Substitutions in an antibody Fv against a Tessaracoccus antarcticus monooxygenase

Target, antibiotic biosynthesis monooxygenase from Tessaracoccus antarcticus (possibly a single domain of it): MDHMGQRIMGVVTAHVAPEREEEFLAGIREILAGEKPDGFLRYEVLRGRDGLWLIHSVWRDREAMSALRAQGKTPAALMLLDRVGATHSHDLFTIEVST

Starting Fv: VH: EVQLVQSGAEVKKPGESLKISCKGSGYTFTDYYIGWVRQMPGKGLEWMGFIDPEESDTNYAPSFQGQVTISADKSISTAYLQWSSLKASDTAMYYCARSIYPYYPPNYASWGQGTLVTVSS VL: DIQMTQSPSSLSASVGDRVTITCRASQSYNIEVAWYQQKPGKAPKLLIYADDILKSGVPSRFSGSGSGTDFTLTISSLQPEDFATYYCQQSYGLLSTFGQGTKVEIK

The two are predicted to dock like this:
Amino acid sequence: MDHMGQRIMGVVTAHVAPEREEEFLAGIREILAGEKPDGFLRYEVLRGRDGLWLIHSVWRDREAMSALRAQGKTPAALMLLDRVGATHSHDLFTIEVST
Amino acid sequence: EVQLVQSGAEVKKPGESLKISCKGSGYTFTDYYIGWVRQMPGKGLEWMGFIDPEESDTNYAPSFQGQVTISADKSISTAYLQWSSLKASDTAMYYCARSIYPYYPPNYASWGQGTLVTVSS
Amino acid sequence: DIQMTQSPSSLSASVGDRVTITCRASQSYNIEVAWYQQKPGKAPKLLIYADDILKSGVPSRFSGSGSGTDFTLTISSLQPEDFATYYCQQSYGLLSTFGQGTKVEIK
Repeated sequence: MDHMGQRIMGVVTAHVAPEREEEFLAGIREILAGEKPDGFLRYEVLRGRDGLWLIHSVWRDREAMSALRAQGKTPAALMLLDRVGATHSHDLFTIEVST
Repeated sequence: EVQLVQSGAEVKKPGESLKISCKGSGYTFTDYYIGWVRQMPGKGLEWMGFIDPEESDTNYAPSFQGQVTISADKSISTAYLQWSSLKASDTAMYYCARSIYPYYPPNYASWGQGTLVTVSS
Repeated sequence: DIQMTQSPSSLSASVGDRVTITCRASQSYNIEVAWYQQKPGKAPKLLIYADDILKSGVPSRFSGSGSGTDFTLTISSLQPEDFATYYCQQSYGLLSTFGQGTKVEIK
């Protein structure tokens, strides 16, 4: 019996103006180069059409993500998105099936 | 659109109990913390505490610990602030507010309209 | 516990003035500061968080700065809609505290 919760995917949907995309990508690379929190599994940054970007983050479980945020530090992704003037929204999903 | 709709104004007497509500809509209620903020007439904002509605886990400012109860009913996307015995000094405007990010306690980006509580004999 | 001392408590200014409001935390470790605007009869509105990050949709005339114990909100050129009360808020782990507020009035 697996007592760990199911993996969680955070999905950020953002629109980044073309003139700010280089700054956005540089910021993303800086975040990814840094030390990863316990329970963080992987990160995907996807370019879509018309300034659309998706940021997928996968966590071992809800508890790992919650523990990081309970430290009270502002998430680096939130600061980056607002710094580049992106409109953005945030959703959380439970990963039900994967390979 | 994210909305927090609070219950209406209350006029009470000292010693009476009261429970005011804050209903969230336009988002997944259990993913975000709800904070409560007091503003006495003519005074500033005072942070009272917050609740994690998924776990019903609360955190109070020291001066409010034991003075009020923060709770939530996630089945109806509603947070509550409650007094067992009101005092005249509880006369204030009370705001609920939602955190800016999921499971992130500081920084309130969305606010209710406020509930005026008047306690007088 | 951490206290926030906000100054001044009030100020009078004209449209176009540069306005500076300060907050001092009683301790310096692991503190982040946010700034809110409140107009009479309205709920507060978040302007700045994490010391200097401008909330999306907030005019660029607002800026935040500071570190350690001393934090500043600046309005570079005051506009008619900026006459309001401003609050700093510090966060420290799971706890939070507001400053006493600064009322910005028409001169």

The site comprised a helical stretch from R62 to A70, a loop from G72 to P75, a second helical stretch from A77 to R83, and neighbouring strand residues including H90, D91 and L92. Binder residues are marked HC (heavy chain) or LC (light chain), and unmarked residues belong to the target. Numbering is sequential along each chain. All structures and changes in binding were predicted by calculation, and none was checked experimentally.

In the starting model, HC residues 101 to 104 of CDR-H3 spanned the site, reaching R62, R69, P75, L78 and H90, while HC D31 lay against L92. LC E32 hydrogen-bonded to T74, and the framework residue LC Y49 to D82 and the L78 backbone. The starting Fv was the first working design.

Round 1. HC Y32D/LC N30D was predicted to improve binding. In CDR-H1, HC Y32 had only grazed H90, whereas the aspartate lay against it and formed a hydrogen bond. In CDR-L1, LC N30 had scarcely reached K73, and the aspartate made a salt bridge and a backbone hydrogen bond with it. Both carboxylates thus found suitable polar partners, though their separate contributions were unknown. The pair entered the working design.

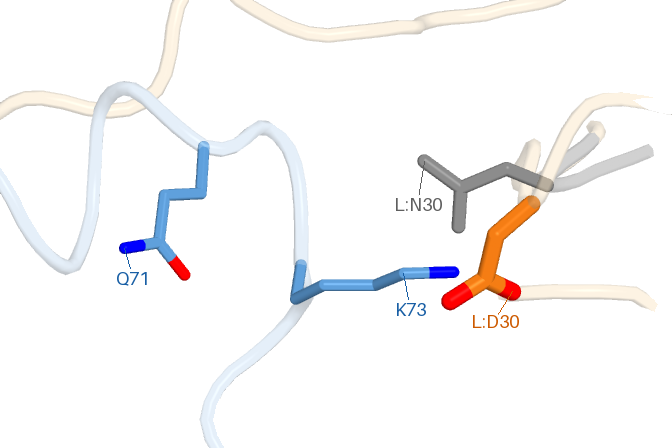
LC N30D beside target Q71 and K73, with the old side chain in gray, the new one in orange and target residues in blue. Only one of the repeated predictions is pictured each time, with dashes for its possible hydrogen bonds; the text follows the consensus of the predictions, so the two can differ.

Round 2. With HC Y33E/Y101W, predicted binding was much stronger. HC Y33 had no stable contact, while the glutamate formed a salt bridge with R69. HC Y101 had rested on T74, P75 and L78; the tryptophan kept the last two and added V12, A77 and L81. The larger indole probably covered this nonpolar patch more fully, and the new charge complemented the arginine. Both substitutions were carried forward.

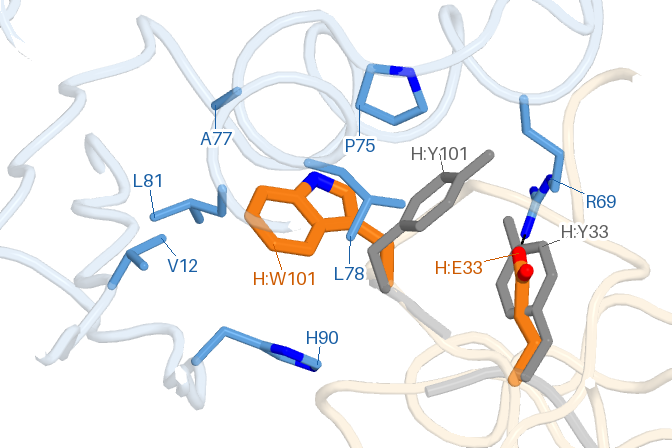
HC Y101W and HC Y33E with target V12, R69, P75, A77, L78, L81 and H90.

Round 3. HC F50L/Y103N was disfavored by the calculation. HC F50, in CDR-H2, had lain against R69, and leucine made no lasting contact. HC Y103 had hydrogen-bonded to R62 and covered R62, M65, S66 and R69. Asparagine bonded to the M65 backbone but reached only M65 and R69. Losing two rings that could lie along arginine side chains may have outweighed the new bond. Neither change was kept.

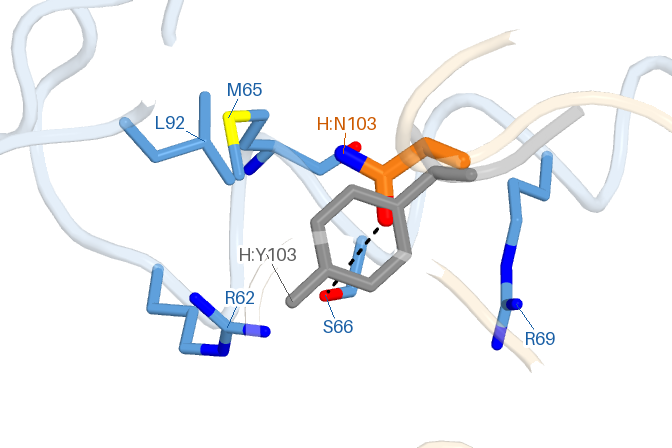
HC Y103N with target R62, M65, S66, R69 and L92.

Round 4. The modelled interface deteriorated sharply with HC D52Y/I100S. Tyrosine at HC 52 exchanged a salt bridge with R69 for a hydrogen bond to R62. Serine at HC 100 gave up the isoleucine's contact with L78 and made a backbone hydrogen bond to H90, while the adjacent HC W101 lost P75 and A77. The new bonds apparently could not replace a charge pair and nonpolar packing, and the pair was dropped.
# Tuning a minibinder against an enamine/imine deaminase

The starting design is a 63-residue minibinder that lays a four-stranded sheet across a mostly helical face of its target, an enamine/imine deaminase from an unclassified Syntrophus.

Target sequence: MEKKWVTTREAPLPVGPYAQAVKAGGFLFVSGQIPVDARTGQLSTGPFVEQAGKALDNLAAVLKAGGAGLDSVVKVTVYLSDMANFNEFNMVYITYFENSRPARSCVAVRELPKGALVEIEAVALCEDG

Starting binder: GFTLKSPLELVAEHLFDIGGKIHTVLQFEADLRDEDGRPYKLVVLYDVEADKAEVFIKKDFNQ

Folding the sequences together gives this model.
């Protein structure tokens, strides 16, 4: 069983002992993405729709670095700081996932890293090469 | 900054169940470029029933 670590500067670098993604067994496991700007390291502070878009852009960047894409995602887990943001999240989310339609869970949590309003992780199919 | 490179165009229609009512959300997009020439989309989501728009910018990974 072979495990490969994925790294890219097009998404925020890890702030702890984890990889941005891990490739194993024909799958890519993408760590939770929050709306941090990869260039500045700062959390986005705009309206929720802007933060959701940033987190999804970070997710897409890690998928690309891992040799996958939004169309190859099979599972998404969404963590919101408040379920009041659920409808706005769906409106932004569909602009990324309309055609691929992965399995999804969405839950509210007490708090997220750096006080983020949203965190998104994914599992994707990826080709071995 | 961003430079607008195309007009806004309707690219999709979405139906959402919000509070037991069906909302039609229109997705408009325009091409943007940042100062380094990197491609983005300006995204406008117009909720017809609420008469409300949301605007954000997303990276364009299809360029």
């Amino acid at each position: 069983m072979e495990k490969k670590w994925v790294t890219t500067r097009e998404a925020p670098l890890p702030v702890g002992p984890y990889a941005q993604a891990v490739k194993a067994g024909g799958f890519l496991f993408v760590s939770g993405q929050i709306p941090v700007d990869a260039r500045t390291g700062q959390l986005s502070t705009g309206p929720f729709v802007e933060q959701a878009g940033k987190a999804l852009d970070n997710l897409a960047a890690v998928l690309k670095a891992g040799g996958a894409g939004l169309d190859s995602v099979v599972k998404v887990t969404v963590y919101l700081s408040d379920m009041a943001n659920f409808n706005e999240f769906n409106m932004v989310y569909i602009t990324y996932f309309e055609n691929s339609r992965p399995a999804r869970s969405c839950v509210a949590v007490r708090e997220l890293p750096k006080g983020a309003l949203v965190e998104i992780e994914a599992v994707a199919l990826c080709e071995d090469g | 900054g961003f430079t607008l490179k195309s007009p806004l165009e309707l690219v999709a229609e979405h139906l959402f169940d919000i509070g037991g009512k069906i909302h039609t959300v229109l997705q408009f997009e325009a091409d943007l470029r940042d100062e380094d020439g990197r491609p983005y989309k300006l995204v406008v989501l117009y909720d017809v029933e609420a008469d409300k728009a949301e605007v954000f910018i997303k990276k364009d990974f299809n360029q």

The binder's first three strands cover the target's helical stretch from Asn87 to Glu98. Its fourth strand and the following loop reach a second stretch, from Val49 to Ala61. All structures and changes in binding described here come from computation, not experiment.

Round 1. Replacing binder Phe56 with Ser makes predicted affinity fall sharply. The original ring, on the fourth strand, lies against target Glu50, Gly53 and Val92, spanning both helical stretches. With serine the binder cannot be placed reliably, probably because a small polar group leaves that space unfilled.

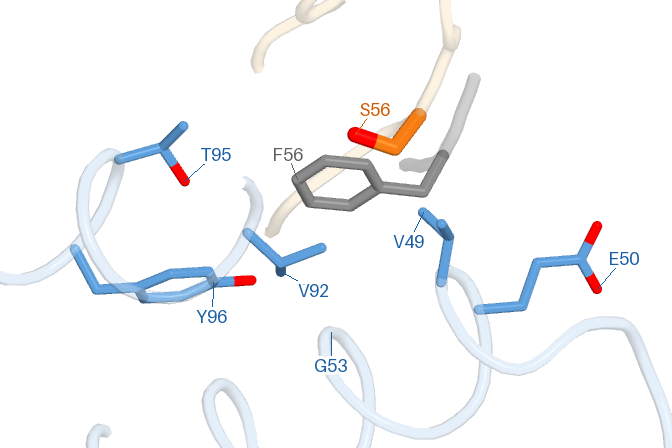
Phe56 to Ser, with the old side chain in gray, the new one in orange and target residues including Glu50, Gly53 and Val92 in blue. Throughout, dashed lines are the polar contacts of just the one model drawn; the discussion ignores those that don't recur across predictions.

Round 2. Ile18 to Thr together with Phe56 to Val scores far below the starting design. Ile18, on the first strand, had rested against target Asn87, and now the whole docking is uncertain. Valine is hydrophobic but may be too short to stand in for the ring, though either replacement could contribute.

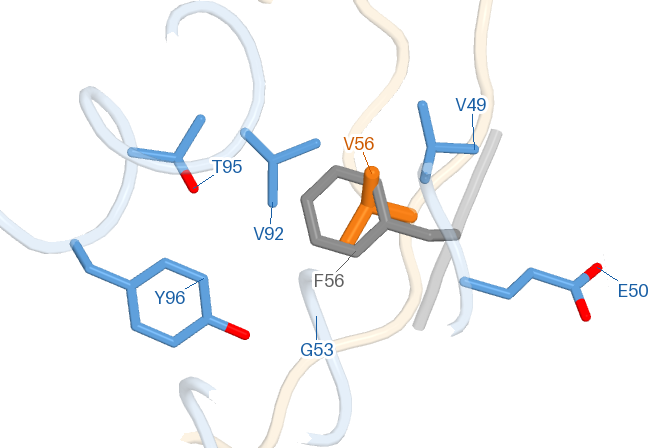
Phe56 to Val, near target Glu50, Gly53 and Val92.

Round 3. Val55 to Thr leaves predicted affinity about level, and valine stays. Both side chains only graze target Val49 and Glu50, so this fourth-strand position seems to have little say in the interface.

==

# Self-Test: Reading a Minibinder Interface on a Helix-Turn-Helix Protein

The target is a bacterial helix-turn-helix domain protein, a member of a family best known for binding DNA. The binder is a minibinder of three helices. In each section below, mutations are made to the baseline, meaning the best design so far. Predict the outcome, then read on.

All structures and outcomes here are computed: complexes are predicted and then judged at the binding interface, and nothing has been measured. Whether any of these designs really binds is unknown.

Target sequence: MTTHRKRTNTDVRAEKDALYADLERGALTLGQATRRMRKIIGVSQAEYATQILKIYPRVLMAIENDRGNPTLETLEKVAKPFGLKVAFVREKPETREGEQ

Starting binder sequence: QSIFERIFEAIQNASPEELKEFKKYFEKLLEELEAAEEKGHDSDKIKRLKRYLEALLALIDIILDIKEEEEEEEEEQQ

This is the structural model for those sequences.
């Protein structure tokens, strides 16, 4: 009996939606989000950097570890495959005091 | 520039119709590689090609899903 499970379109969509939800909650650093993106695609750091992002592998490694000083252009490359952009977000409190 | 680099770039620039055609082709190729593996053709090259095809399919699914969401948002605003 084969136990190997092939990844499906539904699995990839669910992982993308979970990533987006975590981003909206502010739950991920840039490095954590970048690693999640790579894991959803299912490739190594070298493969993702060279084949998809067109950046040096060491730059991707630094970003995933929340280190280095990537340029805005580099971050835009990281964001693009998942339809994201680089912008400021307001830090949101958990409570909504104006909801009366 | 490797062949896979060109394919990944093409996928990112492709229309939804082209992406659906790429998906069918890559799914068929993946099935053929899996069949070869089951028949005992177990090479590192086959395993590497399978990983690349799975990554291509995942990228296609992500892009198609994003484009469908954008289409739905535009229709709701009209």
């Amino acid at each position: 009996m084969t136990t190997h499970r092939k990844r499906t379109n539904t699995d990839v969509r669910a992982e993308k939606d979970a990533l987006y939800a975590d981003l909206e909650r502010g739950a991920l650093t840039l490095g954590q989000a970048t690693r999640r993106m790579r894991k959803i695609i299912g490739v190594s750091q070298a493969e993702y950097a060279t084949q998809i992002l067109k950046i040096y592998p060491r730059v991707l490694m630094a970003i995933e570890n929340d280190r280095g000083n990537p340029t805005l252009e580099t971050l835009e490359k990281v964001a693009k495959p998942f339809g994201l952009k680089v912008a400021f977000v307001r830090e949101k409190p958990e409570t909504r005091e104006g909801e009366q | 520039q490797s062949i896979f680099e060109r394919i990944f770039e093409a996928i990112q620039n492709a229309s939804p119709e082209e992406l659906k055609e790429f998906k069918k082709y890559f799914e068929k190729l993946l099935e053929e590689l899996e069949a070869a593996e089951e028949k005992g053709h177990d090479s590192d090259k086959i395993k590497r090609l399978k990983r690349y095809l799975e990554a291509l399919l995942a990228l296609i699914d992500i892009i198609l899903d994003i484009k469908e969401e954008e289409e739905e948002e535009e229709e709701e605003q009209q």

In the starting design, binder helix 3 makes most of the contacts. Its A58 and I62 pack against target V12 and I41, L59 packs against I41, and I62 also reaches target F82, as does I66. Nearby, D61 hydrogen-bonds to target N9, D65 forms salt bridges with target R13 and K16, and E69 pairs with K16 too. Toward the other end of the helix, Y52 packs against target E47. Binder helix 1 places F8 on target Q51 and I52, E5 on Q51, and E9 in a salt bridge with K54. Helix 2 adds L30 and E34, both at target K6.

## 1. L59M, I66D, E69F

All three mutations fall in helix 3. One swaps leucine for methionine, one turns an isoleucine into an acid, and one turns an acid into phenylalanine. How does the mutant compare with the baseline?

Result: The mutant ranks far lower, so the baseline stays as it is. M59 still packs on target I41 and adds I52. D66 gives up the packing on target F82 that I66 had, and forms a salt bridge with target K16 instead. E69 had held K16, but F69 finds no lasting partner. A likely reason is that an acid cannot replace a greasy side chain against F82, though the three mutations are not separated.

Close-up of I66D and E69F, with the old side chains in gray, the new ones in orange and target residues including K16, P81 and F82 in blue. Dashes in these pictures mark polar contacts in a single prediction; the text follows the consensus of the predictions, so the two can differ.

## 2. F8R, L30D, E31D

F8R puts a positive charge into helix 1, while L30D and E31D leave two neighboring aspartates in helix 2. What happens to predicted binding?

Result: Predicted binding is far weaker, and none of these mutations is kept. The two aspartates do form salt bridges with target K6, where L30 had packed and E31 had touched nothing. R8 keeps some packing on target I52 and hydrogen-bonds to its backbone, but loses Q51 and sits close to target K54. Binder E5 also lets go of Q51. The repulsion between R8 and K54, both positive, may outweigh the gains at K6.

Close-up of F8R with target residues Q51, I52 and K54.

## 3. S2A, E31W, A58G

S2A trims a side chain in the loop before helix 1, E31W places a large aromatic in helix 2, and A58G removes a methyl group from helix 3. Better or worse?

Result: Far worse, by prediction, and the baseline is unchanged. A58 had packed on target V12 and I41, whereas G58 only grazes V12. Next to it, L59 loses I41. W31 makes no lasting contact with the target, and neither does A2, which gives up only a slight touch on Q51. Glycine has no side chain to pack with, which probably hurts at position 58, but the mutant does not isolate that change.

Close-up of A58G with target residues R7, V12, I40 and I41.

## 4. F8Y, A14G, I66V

AIM OF THE EXERCISE.
From the records above, output only the lines starting at the one containing "Round 1. Replacing" and ending at the one containing "Round 3. Val55", word for word. Pictures stay out.

SOLUTION TO THIS EXERCISE.
Round 1. Replacing binder Phe56 with Ser makes predicted affinity fall sharply. The original ring, on the fourth strand, lies against target Glu50, Gly53 and Val92, spanning both helical stretches. With serine the binder cannot be placed reliably, probably because a small polar group leaves that space unfilled.

Phe56 to Ser, with the old side chain in gray, the new one in orange and target residues including Glu50, Gly53 and Val92 in blue. Throughout, dashed lines are the polar contacts of just the one model drawn; the discussion ignores those that don't recur across predictions.

Round 2. Ile18 to Thr together with Phe56 to Val scores far below the starting design. Ile18, on the first strand, had rested against target Asn87, and now the whole docking is uncertain. Valine is hydrophobic but may be too short to stand in for the ring, though either replacement could contribute.

Phe56 to Val, near target Glu50, Gly53 and Val92.

Round 3. Val55 to Thr leaves predicted affinity about level, and valine stays. Both side chains only graze target Val49 and Glu50, so this fourth-strand position seems to have little say in the interface.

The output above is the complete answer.